--- SOURCE DATA Enclosed Below ---

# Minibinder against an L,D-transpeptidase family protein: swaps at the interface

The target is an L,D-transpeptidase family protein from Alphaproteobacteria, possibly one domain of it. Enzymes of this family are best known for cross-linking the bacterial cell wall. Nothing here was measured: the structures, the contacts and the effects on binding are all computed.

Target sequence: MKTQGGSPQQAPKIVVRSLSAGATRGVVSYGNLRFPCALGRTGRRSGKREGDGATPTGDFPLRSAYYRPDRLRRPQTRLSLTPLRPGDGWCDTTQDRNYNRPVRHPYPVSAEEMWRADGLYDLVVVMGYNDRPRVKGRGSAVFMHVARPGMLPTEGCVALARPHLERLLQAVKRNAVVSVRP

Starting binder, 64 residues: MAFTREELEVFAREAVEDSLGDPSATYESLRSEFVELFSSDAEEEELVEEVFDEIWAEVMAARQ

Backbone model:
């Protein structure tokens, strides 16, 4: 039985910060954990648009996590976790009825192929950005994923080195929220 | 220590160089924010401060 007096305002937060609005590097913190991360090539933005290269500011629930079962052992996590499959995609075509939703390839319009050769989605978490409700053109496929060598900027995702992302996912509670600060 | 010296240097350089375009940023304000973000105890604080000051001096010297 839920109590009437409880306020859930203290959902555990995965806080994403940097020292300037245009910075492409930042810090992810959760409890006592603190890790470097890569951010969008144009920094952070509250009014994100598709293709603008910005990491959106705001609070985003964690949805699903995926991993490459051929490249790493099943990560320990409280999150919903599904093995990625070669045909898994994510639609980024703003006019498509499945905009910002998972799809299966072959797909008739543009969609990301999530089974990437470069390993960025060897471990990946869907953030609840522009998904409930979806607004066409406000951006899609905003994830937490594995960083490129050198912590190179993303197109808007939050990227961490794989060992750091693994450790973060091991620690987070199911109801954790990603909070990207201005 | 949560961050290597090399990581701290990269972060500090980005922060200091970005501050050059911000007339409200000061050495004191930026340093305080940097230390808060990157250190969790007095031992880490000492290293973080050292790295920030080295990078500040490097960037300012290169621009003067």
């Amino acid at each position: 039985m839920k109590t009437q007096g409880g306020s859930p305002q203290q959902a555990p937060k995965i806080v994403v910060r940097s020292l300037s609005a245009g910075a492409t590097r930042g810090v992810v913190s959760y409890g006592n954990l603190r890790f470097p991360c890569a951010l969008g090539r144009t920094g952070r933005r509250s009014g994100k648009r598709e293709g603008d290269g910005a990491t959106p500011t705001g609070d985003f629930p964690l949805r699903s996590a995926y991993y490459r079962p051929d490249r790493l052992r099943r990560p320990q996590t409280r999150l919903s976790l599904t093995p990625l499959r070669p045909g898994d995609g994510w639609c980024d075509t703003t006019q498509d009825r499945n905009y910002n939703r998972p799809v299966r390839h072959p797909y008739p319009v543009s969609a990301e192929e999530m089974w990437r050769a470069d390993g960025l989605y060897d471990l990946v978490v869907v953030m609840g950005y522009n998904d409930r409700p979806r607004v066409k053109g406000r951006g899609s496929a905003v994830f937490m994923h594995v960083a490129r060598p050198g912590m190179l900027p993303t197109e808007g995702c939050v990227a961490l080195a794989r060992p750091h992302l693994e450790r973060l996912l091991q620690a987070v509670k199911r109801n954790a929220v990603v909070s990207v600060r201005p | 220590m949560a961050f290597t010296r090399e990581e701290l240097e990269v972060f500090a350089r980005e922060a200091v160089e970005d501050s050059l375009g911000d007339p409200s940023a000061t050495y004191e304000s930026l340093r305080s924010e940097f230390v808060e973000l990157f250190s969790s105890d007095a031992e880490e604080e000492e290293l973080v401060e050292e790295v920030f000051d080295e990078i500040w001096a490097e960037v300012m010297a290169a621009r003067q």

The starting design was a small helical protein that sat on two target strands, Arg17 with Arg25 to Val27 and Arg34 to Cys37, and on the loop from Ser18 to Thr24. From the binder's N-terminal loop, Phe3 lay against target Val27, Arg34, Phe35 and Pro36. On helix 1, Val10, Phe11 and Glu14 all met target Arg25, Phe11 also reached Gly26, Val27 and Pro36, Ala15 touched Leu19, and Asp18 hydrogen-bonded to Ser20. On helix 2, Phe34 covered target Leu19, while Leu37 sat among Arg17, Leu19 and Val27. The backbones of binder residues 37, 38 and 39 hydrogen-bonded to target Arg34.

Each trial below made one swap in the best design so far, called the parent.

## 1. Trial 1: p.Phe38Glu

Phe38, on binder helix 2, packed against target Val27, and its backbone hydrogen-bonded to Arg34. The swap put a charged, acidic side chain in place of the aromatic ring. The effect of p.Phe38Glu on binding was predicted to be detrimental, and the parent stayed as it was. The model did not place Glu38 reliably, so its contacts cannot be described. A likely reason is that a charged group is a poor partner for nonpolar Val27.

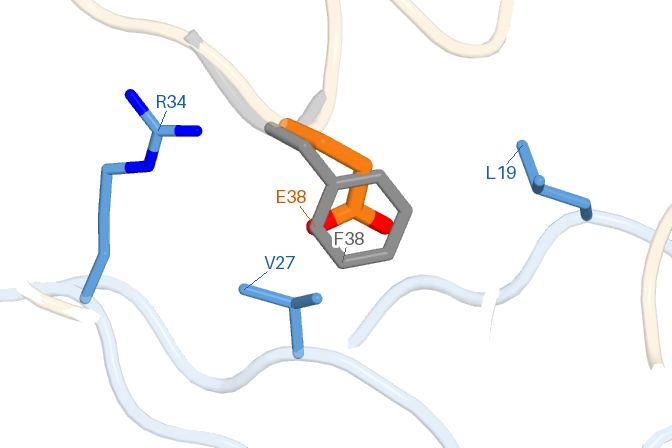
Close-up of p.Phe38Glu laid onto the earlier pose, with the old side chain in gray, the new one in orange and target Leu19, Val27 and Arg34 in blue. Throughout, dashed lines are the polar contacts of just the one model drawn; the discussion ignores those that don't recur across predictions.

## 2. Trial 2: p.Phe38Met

--- End of Enclosed SOURCE DATA ---

#### [TASK TO CARRY OUT]
Please show all lines from the entries that contain the word "hydrogen".

#### [RESULT BELOW]
The starting design was a small helical protein that sat on two target strands, Arg17 with Arg25 to Val27 and Arg34 to Cys37, and on the loop from Ser18 to Thr24. From the binder's N-terminal loop, Phe3 lay against target Val27, Arg34, Phe35 and Pro36. On helix 1, Val10, Phe11 and Glu14 all met target Arg25, Phe11 also reached Gly26, Val27 and Pro36, Ala15 touched Leu19, and Asp18 hydrogen-bonded to Ser20. On helix 2, Phe34 covered target Leu19, while Leu37 sat among Arg17, Leu19 and Val27. The backbones of binder residues 37, 38 and 39 hydrogen-bonded to target Arg34.
Phe38, on binder helix 2, packed against target Val27, and its backbone hydrogen-bonded to Arg34. The swap put a charged, acidic side chain in place of the aromatic ring. The effect of p.Phe38Glu on binding was predicted to be detrimental, and the parent stayed as it was. The model did not place Glu38 reliably, so its contacts cannot be described. A likely reason is that a charged group is a poor partner for nonpolar Val27.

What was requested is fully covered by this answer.